Samej zainteresowanej początkowo było przykro, ale później nieco się do tego zdystansowała i też zaczęła żartować.

– Czułam całe spektrum różnych emocji. Smutek na samym początku. Czułam, iż kogoś zawiodłam, nie dałam z siebie tyle, ile mogłam, choć później wybiłam sobie to z głowy. Później jakiś zawód związany z tym, jak ludzie to postrzegają, bo był to 15- sekundowy wycinek. Później złość na wszystkich ludzi, iż przekręcają to w taki sposób, aż w końcu postanowiłam złapać trochę dystansu do tej sytuacji i trochę ja sama zaczęłam się z tego śmiać i to memować – wyznała w jednym z wywiadów.

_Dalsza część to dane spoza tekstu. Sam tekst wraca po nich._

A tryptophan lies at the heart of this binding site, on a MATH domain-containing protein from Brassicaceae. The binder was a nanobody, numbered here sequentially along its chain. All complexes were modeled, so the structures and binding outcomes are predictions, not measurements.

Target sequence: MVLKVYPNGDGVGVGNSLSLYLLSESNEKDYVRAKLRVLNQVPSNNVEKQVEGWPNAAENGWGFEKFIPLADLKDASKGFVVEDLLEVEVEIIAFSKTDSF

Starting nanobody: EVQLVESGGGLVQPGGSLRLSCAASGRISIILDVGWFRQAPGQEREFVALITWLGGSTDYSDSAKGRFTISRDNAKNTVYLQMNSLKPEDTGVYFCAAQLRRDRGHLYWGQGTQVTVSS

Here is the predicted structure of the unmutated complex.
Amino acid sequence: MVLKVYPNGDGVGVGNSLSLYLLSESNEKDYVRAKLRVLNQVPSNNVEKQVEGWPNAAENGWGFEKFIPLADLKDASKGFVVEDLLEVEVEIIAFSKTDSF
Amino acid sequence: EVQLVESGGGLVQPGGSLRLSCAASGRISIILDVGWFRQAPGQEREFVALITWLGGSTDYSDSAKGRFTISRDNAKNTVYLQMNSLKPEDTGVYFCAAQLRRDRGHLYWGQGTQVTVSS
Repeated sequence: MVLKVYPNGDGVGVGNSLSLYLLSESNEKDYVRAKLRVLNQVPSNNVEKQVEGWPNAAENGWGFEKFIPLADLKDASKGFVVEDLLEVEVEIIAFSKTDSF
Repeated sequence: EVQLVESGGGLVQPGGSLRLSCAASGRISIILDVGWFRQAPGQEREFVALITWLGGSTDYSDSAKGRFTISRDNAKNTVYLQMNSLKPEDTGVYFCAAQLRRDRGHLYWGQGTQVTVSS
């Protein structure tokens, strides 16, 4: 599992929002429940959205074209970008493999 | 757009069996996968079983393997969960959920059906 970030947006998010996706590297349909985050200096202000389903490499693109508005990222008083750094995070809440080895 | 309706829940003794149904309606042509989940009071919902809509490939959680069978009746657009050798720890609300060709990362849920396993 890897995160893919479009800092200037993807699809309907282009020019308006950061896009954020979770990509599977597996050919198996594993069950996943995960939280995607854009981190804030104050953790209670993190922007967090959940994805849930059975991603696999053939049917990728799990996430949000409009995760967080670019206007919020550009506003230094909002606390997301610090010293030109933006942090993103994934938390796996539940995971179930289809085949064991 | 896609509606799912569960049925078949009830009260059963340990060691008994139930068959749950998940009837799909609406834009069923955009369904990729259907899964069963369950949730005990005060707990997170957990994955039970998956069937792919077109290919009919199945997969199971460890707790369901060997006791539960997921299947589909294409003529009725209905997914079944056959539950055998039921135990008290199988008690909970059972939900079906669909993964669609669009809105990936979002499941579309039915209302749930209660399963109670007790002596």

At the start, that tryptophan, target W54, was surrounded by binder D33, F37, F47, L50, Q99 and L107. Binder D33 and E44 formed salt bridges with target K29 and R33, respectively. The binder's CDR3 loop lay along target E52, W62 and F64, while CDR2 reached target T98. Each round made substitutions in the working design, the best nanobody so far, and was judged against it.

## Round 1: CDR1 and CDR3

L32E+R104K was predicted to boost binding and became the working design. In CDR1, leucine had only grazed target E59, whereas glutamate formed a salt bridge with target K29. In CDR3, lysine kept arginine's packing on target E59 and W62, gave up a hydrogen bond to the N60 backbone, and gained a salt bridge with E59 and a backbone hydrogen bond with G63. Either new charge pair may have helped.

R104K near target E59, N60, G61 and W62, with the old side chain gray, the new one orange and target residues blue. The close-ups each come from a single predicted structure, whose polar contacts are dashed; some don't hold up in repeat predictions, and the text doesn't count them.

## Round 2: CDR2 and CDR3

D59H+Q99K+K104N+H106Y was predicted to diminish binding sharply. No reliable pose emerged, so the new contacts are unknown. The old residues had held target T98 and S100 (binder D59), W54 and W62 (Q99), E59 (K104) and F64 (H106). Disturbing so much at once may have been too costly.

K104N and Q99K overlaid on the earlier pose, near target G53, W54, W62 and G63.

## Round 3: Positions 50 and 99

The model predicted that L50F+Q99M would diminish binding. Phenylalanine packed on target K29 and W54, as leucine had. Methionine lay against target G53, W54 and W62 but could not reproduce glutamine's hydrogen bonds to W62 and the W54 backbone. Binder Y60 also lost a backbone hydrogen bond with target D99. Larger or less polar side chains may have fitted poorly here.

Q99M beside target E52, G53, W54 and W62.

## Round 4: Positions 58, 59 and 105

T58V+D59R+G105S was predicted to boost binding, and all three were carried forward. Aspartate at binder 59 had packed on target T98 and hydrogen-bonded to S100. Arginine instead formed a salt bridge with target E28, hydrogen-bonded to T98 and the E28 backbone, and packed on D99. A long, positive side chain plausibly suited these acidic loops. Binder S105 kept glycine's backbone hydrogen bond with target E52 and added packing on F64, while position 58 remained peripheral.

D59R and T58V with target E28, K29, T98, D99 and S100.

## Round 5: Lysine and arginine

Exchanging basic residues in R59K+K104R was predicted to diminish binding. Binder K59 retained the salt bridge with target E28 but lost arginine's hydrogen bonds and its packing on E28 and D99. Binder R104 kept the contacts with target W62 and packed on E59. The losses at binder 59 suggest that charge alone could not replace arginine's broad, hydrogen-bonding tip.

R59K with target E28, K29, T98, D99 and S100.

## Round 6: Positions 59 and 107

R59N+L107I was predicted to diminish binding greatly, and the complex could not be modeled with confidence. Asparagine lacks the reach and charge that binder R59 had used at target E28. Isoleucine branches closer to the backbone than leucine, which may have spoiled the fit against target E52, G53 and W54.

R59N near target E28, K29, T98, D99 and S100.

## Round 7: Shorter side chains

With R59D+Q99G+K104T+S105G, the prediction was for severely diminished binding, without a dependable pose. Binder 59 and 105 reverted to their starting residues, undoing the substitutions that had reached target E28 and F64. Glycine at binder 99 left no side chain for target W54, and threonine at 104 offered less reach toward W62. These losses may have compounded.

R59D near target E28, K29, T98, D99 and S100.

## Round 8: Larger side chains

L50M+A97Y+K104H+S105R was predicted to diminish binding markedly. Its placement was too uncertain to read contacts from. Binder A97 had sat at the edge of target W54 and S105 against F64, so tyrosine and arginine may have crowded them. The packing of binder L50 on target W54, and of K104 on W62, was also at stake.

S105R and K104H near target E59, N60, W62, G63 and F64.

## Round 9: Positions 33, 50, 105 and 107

Później choćby nagrała parodię słynnego filmiku z Krzysztofem Ibiszem.

Niektórzy zaciekawili się też, kim jest Julia Żugaj, gdy zapytano o nią kapitana naszej drużyny narodowej w piłce nożnej. W marcu 2024 roku na konferencji prasowej zorganizowanej tuż przed półfinałem baraży o awans na Euro 2024, w kierunku Roberta Lewandowskiego padło pytanie:

– Ostatnio twoja forma wyraźnie zwyżkuje i chciałbym zapytać, czy ma to jakiś związek ze spotkaniem z Julią Żugaj i czy po tym spotkaniu zostałeś może "żugajką" – był interesujący Wiktor Chrabąszcz z "Faktu".

Po usłyszeniu tych słów, "Lewy"... prychnął. Złapał się za głowę, a prowadzący konferencję dopytał sportowca, czy ten chce odpowiedzieć. Piłkarz coś zaczął mówić, ale ostatecznie odstąpił. Powiedział tylko z uśmiechem: "Naprawdę?".

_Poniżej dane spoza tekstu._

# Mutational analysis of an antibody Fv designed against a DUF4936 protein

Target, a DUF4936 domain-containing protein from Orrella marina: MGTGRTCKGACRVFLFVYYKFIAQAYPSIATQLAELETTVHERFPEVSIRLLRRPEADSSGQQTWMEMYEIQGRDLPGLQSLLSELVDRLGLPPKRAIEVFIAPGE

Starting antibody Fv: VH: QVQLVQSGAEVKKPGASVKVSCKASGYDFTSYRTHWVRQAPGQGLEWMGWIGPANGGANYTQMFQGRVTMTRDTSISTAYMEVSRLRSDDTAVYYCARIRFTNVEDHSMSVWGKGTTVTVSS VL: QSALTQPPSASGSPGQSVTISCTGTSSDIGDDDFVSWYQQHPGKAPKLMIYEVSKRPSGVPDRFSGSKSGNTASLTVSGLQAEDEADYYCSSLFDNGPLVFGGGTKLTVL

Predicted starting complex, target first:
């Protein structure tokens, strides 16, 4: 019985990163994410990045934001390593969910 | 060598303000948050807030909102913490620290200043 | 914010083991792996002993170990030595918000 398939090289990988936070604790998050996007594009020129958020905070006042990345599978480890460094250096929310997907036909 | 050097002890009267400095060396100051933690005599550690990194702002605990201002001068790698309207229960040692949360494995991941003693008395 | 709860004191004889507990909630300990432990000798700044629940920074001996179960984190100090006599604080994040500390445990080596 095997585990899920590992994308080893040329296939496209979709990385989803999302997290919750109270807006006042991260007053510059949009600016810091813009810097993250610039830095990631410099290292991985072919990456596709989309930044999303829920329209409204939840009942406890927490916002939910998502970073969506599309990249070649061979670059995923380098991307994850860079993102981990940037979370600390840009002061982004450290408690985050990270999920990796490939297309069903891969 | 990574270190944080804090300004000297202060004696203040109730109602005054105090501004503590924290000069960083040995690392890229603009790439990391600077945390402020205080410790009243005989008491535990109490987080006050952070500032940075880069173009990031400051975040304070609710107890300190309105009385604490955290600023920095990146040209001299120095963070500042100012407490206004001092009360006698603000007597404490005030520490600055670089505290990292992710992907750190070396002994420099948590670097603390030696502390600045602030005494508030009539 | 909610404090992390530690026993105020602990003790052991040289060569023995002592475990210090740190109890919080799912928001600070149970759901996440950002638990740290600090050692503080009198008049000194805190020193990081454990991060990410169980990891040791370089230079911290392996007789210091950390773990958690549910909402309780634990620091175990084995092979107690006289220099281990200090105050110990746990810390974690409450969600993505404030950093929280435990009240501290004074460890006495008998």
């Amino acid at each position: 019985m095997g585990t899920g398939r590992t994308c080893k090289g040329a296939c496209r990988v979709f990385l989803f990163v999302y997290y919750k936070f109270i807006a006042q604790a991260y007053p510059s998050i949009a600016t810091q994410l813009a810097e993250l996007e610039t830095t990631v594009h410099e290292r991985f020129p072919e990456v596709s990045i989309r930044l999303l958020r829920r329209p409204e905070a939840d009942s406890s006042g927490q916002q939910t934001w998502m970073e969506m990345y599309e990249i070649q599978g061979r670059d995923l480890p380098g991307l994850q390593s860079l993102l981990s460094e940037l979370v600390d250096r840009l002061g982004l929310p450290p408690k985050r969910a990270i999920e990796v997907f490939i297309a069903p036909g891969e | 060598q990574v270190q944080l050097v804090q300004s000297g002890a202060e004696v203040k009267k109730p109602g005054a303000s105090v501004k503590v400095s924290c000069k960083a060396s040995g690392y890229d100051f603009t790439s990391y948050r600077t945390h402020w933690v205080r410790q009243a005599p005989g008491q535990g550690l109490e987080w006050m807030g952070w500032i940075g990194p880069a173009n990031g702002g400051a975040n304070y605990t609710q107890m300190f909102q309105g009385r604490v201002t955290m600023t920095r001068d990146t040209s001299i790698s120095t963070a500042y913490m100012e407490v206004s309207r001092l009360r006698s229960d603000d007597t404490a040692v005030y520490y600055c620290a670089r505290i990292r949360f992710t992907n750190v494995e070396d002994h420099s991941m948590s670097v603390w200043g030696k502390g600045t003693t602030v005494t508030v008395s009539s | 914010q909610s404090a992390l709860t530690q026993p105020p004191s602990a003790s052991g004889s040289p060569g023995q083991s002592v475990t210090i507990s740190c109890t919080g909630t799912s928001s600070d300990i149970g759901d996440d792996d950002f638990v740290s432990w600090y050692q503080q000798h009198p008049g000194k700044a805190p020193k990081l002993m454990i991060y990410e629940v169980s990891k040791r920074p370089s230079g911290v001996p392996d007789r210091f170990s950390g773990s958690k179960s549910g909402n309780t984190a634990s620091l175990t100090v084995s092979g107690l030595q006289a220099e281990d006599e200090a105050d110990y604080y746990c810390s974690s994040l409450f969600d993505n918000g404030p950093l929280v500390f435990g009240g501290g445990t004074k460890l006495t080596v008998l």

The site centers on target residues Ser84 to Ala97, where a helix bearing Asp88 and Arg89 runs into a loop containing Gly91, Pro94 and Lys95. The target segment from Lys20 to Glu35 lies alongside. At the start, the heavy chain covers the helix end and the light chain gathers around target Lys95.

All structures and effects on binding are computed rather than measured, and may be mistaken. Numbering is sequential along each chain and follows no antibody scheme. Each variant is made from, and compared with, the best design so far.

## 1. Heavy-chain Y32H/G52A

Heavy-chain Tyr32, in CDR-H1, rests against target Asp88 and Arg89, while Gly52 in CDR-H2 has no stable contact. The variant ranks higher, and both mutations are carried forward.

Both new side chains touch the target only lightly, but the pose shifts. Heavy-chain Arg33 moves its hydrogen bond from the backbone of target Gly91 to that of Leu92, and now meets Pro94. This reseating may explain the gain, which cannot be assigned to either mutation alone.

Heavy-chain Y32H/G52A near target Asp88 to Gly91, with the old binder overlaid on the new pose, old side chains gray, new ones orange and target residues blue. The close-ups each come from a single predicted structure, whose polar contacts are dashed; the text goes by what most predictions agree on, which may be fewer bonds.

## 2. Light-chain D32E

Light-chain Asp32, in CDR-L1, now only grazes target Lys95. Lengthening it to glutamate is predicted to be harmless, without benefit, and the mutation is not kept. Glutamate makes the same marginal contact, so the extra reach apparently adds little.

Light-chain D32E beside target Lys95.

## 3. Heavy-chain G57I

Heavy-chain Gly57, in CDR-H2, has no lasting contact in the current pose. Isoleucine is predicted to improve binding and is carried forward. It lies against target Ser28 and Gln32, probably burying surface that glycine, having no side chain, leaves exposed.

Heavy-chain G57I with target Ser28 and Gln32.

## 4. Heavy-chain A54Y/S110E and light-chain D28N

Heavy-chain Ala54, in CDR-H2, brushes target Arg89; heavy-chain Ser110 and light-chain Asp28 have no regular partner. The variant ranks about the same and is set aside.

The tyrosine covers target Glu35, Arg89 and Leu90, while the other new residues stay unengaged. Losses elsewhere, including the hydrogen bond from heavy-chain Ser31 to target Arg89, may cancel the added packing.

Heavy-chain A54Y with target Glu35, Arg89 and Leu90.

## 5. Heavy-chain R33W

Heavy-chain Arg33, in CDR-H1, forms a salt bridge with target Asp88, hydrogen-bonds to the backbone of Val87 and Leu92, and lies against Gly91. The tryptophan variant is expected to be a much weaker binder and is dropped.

Wiktor Chrabąszcz został zdyscyplinowany. – Może jednak zajmijmy się kwestiami sportowymi – powiedział gospodarz spotkania i udzielił głosu kolejnemu dziennikarzowi.

Okazało się, iż Julia Żugaj faktycznie kilka tygodni wcześniej przybyła do Barcelony na specjalny event zorganizowany przez sponsora klubu. Piłkarz i obecni influencerzy zrobili sobie wówczas wspólne zdjęcia.

Podsumowując, kariera Julii Żugaj jest naprawdę bogata. Influencerka ma też za sobą "armię żugajek", czyli swoich fanek, które za nią szaleją.

24-latka spełnia swoje marzenia i głośno mówi o kolejnych. – Chciałabym jeszcze wystąpić na jakiejś dużej imprezie telewizyjnej np. sylwestrowej – mówiła niedawno. Czy uda jej się je spełnić? Przekonamy się już za kilka miesięcy.